By Ralph Schwartz Local Government Reporter

A new report presented to the Bellingham City Council Monday describes how the city might improve its fiber-optic cable network but stops short of recommending that the city compete with the likes of Comcast by providing internet service directly to customers.

The notion of city government selling broadband internet to residents has its fans, but the report concluded such a plan would be “extremely expensive, and the debt service to build such a network would be unsustainable,” Broadband Advisory Workgroup member Milissa Miller told the City Council. The consulting firm Magellan Advisors wrote the report with oversight from the citizen-led workgroup.

Bringing the existing city-owned fiber network to every home and business could add more than $600 million to the city’s debt load, the report said.

“There’s still misinformation, I think to a certain extent, that swirls around this topic,” said workgroup member RB Tewksbury, alluding to the community’s interest in having Bellingham become an internet service provider or ISP. 

“It could bankrupt the city if we try to go into direct competition with the ISPs in a market that has this much coverage,” Tewksbury said.

A survey included in Magellan’s report showed 91% of respondents in the city had high-speed broadband, with almost all of the service coming from two providers: Comcast and Lumen.

The city has built its own patchwork fiber network over the past 30 years that amounts to more than 100 miles of cable, used by the city, county emergency services, Bellingham Public Schools and Whatcom Transportation Authority. Since the network was built in an “ad hoc, project-oriented” manner, per the report, it can’t easily be expanded into a citywide system.

Instead, Magellan recommended the city build out its fiber network to make it attractive on the wholesale market to certain businesses and internet service providers. The consultant’s report said more research was needed to determine the cost of such upgrades.

The report left other questions unanswered, workgroup and City Council members said. Businesses weren’t adequately surveyed, so it was unclear how well existing broadband is serving that sector. The consultant didn’t look into how Bellingham might get high-speed internet to residents who don’t have it, either because they can’t afford it or they lack the technical know-how to operate the service in their homes.

“One of our focuses was to look at the underserved and unserved market, and that … was not really addressed from the consultant’s level,” workgroup member Steven Spitzer said. “There’s still a lot of work to do for that segment of the population.”

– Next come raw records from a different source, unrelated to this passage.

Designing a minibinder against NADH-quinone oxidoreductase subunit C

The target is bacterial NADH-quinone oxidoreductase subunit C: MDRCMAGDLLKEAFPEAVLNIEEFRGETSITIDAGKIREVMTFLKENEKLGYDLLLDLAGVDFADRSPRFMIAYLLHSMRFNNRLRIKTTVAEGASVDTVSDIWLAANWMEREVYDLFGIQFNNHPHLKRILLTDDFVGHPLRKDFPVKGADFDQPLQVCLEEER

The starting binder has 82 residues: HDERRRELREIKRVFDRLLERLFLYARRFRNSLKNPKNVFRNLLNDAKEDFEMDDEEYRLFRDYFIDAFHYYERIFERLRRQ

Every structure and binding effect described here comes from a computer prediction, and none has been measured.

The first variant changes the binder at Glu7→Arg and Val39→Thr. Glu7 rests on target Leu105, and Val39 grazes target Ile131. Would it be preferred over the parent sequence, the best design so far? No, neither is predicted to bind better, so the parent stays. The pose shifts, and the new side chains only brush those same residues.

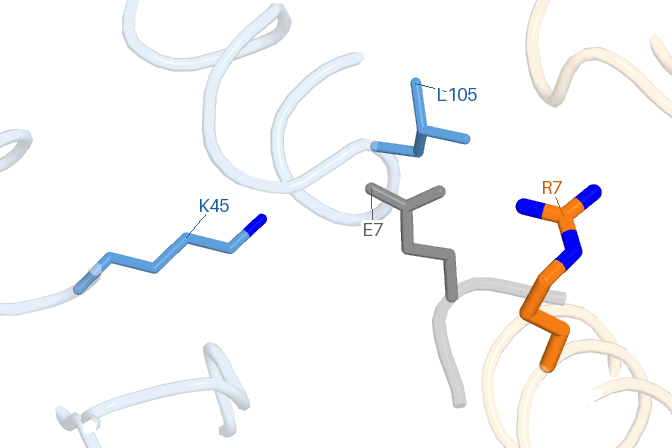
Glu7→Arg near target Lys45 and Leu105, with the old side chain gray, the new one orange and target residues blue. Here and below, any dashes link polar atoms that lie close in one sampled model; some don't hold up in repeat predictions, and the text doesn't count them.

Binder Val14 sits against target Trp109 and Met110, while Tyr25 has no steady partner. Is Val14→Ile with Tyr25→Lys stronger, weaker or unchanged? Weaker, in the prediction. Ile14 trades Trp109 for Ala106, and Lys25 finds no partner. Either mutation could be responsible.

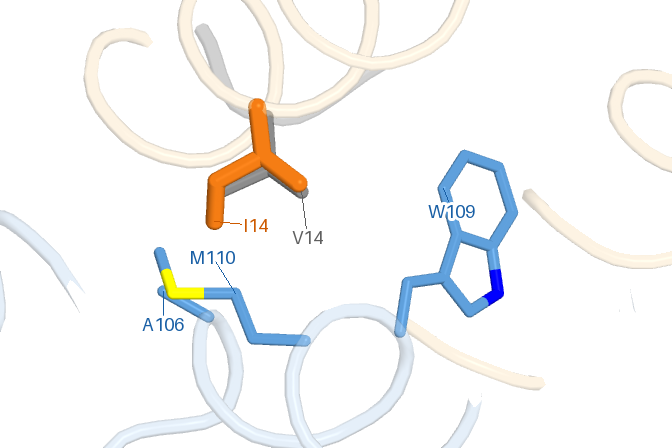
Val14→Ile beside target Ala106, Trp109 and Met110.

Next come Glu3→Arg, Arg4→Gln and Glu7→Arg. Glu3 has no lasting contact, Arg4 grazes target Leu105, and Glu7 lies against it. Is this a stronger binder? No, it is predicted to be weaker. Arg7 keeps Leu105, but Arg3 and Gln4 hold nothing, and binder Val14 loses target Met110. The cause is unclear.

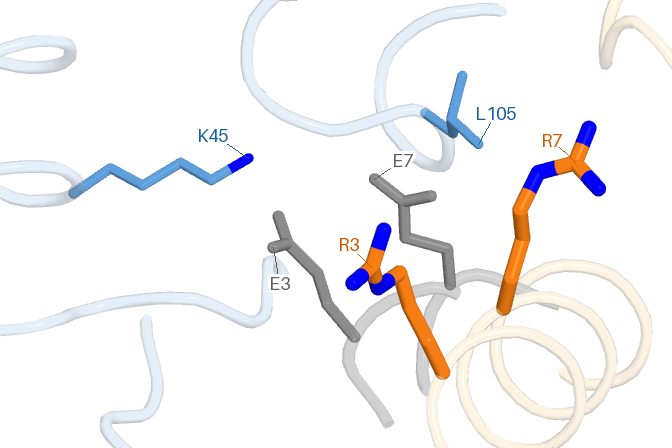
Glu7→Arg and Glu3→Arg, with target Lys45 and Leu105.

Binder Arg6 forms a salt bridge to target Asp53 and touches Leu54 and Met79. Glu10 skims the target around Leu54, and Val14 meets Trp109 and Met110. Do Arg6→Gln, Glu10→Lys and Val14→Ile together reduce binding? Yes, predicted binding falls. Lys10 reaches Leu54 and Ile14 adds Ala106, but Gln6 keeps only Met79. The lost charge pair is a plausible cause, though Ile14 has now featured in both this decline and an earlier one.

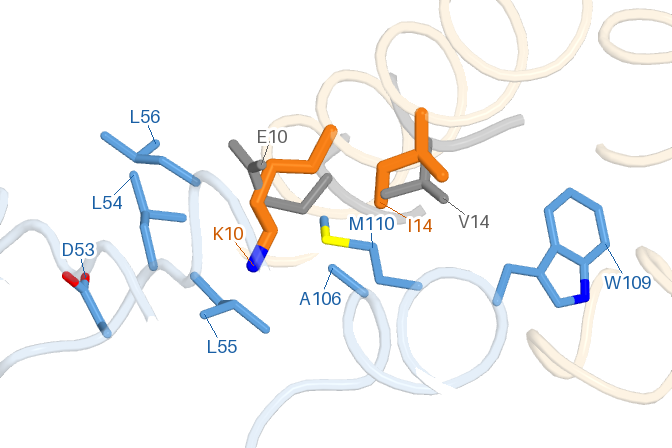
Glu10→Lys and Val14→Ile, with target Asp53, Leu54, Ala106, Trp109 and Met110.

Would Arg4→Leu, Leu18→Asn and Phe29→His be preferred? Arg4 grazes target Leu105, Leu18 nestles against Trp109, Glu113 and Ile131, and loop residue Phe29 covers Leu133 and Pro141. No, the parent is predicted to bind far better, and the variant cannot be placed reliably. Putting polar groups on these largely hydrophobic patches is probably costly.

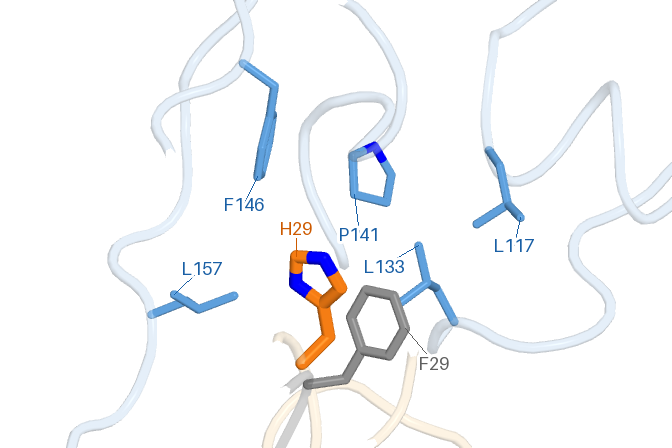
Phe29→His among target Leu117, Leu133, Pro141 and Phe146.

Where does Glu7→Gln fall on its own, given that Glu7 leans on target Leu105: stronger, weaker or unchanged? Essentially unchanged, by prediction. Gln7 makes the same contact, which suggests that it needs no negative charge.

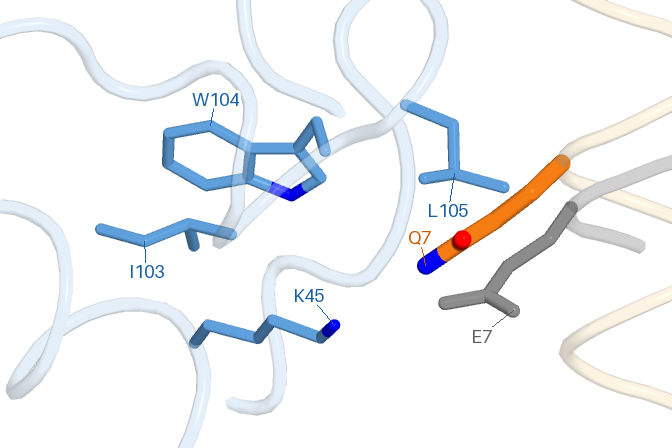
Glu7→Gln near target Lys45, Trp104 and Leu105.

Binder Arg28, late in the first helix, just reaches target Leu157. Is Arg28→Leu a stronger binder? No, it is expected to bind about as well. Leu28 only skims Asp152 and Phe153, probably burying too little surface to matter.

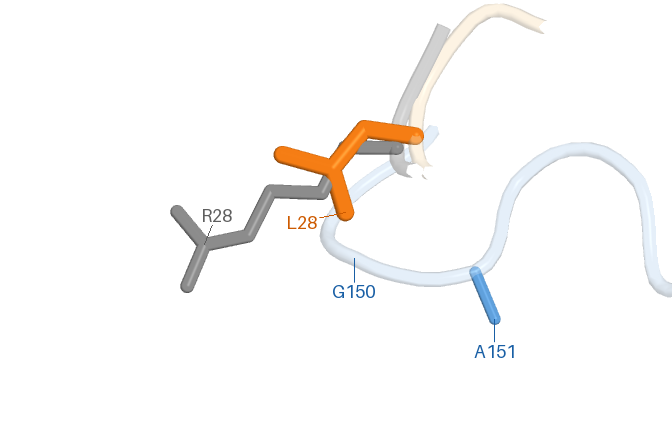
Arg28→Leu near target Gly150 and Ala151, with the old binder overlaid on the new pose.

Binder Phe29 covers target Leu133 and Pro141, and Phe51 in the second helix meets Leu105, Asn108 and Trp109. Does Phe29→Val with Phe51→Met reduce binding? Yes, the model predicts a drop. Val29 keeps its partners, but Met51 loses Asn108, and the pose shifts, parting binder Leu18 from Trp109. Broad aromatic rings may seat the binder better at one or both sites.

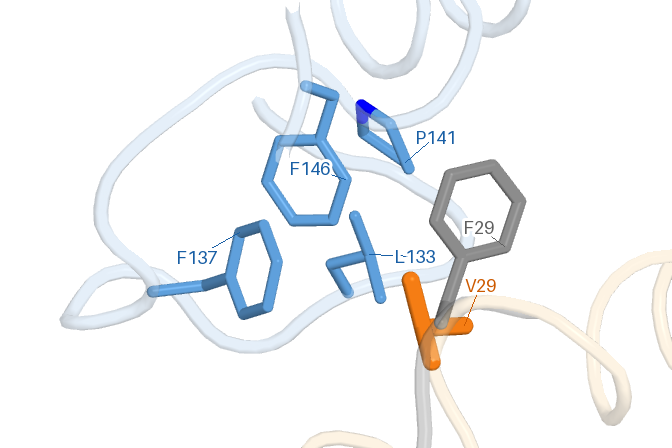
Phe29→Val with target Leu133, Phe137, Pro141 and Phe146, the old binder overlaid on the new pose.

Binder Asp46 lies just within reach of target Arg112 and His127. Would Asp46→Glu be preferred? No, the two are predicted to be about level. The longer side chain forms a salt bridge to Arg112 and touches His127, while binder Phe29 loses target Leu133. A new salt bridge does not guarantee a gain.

Gina Stark, Port of Bellingham’s broadband manager and a nonvoting member of the workgroup, said in an email the Port may be able to help the city with its broadband improvements. The Port has secured millions of dollars in grants to extend fiber to underserved and unserved parts of rural Whatcom County.

“The Port welcomes the opportunity to partner with the city — or any other public or private organization — to increase the availability, affordability and equitable quality of broadband access throughout our community,” Stark said.

Discussions are in the early stages, but some council members appear ready to make significant investments in the city’s broadband infrastructure. Councilor Lisa Anderson suggested adding a new division head in City Hall, “much like how the city funded a climate position.”

Anderson added that the city should start treating broadband like the other utilities it manages.

“Having access to the technology … is as essential to us as power, as sewer, as water,” she said. “So we really do need to look at how we are going to be staffing this system, to be able to go forward.”

City staff should be ready to resume the broadband discussion with the council in November, Public Works Director Eric Johnston said.